Side two of the album can’t compare with side one, quality songs like “Hung Upside Down,” “Sad Memory,” and “Good Time Boy” notwithstanding. But Again closes strong, with the low-key anxiety of Stills’ “Rock and Roll Woman” and Young’s “Broken Arrow.” A solid and straightforward rock number with a songwriting contribution (and alleged backing vocals) from David Crosby, “Rock and Roll Woman” features an infectious acoustic guitar riff and backing vocal harmonies punctuated by a bridge marked by a distorted electric guitar trading licks with a pulsating Hammond B3 organ.

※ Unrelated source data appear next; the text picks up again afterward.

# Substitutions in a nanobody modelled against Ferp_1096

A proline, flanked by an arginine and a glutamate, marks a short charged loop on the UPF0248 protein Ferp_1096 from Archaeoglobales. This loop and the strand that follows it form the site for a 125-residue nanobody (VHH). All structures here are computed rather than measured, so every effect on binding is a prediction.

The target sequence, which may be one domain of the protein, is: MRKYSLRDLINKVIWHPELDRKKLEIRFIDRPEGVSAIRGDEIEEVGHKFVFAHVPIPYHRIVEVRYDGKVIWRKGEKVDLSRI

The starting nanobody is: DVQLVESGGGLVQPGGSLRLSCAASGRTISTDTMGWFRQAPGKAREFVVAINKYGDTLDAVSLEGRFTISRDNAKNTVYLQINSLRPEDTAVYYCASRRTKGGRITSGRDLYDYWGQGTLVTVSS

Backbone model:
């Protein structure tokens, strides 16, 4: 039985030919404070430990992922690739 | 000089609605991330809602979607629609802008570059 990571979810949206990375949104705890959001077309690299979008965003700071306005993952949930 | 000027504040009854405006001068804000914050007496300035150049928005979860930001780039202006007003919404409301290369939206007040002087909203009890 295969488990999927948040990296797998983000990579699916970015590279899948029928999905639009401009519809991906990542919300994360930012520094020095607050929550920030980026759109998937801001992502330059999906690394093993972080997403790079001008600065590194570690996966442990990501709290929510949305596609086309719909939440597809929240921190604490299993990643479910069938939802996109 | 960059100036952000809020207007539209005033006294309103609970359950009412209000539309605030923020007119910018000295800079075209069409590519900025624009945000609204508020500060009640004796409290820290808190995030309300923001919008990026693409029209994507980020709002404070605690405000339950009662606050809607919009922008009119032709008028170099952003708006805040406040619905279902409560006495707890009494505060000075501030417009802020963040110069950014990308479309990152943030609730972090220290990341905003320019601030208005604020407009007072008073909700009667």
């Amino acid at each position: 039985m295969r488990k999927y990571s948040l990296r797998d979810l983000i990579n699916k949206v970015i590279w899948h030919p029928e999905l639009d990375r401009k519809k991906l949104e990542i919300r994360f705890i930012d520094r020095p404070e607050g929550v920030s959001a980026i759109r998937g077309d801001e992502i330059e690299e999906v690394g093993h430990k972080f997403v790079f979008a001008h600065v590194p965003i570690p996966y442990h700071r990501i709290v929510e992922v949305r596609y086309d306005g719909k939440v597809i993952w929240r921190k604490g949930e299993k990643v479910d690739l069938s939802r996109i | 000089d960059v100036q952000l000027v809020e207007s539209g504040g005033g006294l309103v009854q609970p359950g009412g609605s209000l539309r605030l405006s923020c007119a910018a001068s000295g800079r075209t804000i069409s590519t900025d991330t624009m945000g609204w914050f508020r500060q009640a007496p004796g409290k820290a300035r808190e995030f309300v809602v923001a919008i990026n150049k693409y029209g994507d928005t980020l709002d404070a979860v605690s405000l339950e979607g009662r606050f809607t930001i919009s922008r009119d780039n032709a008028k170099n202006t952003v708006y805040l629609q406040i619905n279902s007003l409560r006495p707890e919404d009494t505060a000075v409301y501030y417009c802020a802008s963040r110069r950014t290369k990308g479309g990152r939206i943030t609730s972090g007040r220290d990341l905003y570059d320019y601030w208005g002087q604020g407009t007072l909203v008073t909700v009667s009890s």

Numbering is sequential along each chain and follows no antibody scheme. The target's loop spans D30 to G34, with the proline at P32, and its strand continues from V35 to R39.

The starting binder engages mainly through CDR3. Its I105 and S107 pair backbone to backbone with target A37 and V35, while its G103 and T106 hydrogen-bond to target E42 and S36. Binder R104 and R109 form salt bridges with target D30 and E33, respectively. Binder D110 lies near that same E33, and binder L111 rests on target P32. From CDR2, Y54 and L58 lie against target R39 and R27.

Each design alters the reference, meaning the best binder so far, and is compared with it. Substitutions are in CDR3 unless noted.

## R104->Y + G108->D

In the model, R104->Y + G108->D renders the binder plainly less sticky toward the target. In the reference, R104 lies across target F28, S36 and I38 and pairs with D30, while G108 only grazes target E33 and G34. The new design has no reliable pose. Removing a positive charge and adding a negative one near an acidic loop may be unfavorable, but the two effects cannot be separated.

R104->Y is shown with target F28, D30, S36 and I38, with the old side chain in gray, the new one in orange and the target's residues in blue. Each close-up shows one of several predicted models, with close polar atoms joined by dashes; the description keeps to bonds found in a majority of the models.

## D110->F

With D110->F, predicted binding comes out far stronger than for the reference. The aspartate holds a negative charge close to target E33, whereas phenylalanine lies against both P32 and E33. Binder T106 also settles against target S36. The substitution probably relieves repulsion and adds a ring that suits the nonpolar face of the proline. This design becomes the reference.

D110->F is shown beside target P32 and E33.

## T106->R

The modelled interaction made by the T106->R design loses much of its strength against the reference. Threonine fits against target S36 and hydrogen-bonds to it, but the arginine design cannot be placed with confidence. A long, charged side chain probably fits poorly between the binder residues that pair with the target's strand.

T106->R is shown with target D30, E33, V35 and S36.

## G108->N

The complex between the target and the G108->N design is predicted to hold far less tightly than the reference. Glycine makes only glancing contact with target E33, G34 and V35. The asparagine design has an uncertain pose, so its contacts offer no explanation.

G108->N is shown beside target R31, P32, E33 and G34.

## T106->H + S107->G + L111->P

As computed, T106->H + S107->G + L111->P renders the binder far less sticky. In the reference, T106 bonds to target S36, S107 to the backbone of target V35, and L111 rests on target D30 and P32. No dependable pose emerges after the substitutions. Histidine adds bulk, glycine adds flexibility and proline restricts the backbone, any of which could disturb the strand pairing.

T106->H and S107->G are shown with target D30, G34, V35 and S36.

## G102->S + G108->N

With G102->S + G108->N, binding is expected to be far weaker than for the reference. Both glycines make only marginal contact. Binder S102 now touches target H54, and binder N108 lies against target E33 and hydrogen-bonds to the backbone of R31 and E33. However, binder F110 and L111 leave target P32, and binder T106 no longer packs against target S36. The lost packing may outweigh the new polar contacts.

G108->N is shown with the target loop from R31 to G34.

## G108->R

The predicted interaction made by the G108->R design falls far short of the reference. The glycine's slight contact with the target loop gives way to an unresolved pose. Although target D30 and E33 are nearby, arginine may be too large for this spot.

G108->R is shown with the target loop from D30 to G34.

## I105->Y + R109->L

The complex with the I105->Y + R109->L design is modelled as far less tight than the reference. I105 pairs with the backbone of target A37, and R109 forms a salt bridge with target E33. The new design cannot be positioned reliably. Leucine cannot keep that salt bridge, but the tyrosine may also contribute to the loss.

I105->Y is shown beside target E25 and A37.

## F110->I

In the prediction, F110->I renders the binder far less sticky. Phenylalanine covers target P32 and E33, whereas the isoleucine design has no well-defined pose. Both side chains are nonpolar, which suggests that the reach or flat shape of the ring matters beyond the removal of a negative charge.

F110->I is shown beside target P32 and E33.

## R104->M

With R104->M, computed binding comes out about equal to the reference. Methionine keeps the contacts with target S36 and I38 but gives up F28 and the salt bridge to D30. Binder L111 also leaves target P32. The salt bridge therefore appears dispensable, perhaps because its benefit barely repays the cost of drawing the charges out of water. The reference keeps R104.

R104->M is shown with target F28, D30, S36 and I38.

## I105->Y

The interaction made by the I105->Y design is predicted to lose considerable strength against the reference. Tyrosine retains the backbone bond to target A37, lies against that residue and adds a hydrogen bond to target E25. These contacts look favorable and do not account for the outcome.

On “Broken Arrow,” Young returns to the theme of alienation that kicked the album off on “Mr. Soul.” That’s apparent from the live sample of the record’s opening track that opens the song, as well as the first verse's impressionistic sketch of the unrequited enthusiasm of rock fans who camp out in the rain just to catch a glimpse of their musical heroes as they leave a concert venue. Young’s lyrics become more abstract and brooding as the song proceeds, with breaks following verses filled respectively by a baseball organ, snare drum, and clarinet. The heartbeat that closes out the suite provides a fitting end to the album as a whole.
Why give Buffalo Springfield Again a listen? “Bluebird” alone is worth the price of admission, but as a record Again provides eloquent testimony to the songwriting talents of Stephen Stills and Neil Young. At turns pensive and propulsive with a strong streak of melancholy, Again takes the listener on a cruise through the psychedelic ether of the late 1960s rock world – and proves that Buffalo Springfield deserves greater renown as a musical force in its own right.